Therapie von Tumoren
Die Therapieformen in der onkologie bestehen aus Chirurgie, Radio-und Chemotherapie. Während Chemotherapeutika (i.d.R. starke Zellgifte) eingesetzt werden, um Metastasen, hämolymphatische (Tumore des Blut und Lymphsystems) Tumore oder sehr maligne (bösartige ) Einzeltumore zu bekämpfen, sind die Chirurgie und die Strahlentherapie lokale, allenfalls regionäre, Behandlungsmethoden. Die chirurgischen Interventionen werden noch für viele Jahre die Hauptpfeiler in der Krebsbehandlung bei Tieren bleiben.

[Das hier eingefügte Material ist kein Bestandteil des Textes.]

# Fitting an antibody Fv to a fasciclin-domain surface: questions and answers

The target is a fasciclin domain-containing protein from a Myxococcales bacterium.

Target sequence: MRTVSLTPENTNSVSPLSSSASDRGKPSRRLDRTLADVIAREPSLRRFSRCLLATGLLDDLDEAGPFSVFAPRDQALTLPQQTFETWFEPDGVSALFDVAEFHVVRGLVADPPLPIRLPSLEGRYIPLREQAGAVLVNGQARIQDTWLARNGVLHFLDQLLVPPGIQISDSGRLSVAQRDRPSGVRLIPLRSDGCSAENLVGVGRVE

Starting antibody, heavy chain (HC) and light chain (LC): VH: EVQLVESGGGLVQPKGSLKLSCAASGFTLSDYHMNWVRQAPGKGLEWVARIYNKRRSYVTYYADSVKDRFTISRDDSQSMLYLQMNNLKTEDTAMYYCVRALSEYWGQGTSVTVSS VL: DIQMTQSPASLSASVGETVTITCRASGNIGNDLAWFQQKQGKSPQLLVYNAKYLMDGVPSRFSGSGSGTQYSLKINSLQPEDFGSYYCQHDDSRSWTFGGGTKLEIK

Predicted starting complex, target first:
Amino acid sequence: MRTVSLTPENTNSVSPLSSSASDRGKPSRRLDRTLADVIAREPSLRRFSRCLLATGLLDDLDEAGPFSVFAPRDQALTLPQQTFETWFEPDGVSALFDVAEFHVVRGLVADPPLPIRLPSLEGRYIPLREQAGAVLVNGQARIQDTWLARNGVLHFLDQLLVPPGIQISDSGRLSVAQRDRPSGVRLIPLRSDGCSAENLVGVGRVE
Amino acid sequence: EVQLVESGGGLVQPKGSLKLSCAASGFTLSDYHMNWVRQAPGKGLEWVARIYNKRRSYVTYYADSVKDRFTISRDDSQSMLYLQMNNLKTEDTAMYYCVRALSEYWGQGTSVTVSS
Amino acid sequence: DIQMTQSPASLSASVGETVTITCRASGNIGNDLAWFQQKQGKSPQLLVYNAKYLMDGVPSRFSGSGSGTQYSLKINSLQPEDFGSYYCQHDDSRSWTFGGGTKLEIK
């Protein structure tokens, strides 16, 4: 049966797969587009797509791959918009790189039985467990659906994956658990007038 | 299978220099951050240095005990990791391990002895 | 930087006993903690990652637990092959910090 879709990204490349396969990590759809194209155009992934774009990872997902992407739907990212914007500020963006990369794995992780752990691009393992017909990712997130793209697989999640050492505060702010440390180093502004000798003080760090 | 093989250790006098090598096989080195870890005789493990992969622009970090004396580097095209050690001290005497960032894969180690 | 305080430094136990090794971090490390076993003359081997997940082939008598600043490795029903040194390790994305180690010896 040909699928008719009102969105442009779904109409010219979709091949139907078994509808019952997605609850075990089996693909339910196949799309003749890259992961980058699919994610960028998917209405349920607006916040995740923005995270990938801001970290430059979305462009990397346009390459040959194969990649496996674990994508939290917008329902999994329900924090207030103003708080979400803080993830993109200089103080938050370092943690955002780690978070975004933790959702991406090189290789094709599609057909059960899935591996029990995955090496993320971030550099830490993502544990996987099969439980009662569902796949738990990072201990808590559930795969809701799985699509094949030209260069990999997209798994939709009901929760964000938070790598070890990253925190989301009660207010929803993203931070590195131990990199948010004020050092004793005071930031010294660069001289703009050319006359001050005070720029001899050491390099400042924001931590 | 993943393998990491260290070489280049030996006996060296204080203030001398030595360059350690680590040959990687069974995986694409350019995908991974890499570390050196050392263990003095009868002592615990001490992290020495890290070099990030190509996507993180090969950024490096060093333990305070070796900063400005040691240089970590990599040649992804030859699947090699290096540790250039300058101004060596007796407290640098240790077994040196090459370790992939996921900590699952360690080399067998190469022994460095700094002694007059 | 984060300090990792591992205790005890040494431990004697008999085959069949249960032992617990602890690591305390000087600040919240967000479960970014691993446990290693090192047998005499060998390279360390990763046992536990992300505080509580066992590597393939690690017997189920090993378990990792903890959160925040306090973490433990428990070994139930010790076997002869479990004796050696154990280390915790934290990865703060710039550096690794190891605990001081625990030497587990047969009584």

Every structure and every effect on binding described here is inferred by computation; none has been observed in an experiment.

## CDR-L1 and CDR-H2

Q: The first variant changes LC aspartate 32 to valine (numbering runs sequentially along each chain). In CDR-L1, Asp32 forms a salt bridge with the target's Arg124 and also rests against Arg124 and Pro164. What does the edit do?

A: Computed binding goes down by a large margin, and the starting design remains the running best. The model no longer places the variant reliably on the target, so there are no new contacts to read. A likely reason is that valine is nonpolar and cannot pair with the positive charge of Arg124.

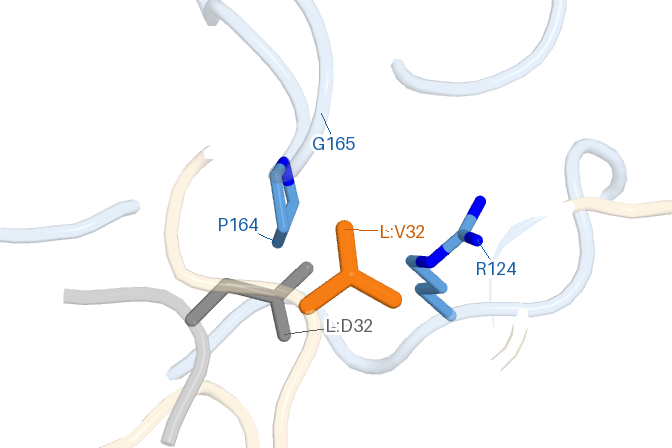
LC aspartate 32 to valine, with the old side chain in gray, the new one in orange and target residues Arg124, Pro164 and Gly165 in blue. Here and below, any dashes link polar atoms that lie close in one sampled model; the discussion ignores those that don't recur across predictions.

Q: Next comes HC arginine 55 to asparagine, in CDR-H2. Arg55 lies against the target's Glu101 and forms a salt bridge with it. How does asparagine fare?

In der Therapie von Geschwülsten spielt die ganzheitliche Beurteilung des Patienten eine hervorragende Rolle. Abgesehen vom Primärtumor selbst, müssen das Alter, der Zustand des Patienten und die Prognose in Hinblick auf Rezidive (Rückfälle) und Metastasen berücksichtigt werden. Es ist für jeden Tumorfall ein individuelles, abwägendes Gespräch und eine einfühlsame Beratung unter Berücksichtigung des gesamten Patienten, seiner Umgebung und seiner Lebensweise notwendig.
Entscheidungskrisis
Trotz erheblicher Unterschiede in der Beurteilung einer Tumorsituation sollte immer im Sinn des Patienten die manchmal bestehende Entscheidungskrisis von Tierbesitzer und Tierarzt gemeinsam überwunden werden.
Nicht unerwähnt bleiben soll die Alternativmedizin (Homöopathie, Bachblütentherapie, Misteltherapie usw.) als mögliche Behandlungsform eines Tumorpatienten. Wer als Tierarzt Tumore komplementärmedizinisch behandelt, ist zwischen zwei ethischen Prinzipien hin und her gerissen. Einerseits ist es tröstlich, daß diese Heilmethoden für den Patienten unschädlich sind. Andererseits muß befürchtet werden, den Zeitpunkt für eine wirksamere, aggressivere Therapie zu verpassen. In diesem Dilemma, das stellvertretend die mögliche Ambivalenz (Zwiespältigkeit) der Ethik beim Tumorpatient wiederspiegelt, möchte ich schließen.